Ridwan Saifuddin
Peneliti Balitbangda Provinsi Lampung*
Mendagri Tito Karnavian memberikan penghargaan Innovative Government Award (IGA) 2020 kepada pemerintah provinsi, kabupaten, dan kota yang dinilai mampu menghasilkan inovasi dalam tata kelola pemerintahan dan pelayanan publik, Jumat (18/12/2020) lalu, di Jakarta.
Provinsi Lampung menjadi salah satu dari lima provinsi yang menerima penghargaan IGA 2020, bersama dengan Banten, Jawa Tengah, DKI Jakarta, dan Sumatera Selatan.

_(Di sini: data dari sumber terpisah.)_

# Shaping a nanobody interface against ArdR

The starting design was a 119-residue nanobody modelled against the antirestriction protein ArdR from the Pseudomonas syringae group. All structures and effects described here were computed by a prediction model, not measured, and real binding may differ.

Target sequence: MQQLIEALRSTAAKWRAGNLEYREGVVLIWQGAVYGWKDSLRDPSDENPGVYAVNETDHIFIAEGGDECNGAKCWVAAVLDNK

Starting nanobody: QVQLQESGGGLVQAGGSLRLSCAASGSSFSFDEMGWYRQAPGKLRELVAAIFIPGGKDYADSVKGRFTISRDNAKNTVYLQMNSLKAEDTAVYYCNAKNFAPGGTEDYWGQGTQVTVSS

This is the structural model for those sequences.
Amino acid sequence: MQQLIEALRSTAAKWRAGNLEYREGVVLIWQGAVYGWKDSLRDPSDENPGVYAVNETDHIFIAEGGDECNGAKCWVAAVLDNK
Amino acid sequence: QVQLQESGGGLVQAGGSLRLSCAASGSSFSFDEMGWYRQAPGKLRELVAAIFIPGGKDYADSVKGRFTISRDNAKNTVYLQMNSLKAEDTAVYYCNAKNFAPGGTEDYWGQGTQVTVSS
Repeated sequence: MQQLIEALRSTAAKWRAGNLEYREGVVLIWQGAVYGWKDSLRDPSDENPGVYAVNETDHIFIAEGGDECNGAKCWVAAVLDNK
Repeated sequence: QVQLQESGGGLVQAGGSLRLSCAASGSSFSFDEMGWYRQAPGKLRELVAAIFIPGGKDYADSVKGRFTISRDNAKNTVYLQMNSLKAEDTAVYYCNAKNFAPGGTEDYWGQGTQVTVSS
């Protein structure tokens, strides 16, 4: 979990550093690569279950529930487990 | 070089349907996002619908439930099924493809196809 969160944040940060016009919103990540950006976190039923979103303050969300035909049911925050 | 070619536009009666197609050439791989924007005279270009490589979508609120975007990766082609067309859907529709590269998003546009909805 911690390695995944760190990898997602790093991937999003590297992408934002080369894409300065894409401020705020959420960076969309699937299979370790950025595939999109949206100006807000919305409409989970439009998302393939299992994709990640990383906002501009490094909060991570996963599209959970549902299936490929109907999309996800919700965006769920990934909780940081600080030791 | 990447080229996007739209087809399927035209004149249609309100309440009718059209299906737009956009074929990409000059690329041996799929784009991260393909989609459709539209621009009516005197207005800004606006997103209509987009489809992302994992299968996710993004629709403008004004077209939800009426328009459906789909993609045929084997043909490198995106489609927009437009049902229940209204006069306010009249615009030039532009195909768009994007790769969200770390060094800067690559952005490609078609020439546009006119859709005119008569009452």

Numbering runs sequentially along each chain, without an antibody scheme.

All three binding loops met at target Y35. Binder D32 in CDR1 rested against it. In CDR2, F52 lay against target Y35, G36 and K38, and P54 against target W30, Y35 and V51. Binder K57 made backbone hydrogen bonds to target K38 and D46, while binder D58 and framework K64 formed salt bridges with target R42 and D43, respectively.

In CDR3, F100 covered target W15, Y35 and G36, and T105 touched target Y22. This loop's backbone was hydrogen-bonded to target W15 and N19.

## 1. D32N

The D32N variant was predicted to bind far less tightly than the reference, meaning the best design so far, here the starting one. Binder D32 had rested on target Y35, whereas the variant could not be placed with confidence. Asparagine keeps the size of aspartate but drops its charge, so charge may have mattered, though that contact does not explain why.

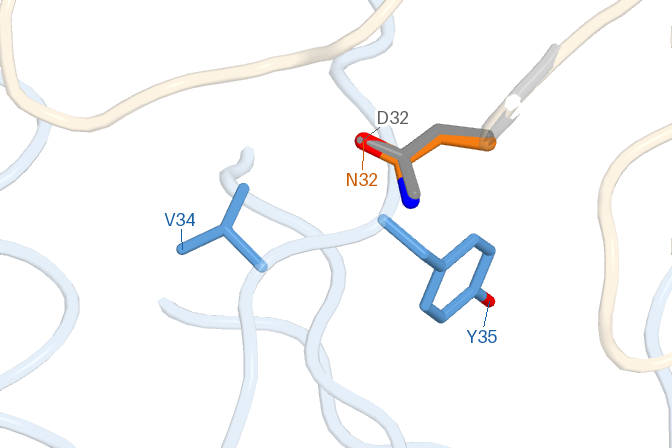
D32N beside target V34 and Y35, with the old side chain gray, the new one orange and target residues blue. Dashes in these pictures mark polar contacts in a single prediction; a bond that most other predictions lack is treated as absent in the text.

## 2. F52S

Satu lagi prestasi yang diperoleh Pemerintah Provinsi Lampung, setelah sebelumnya juga mendapat penghargaan serupa terkait inovasi tatanan normal baru dan kinerja penanggulangan Covid-19 di daerah.
Penghargaan tersebut tentu menjadi berita baik bagi Pemda. Penghargaan yang menjadi penanda kinerja dan performa pemerintah daerah. Juga, diharapkan menjadi energi baru bagi peningkatan manajemen pemerintahan dan pelayanan publik.
Reaksi masyarakat terhadap prestasi inovasi Pemda itu, kemudian bisa kita telusuri di media sosial. Perspektifnya lebih beragam. Komentarnya juga macam-macam, dari yang positif, “nyinyir,” sampai yang apatis. Benang merahnya: ada kontras antara ukuran penghargaan dan ukuran yang dirasakan warga.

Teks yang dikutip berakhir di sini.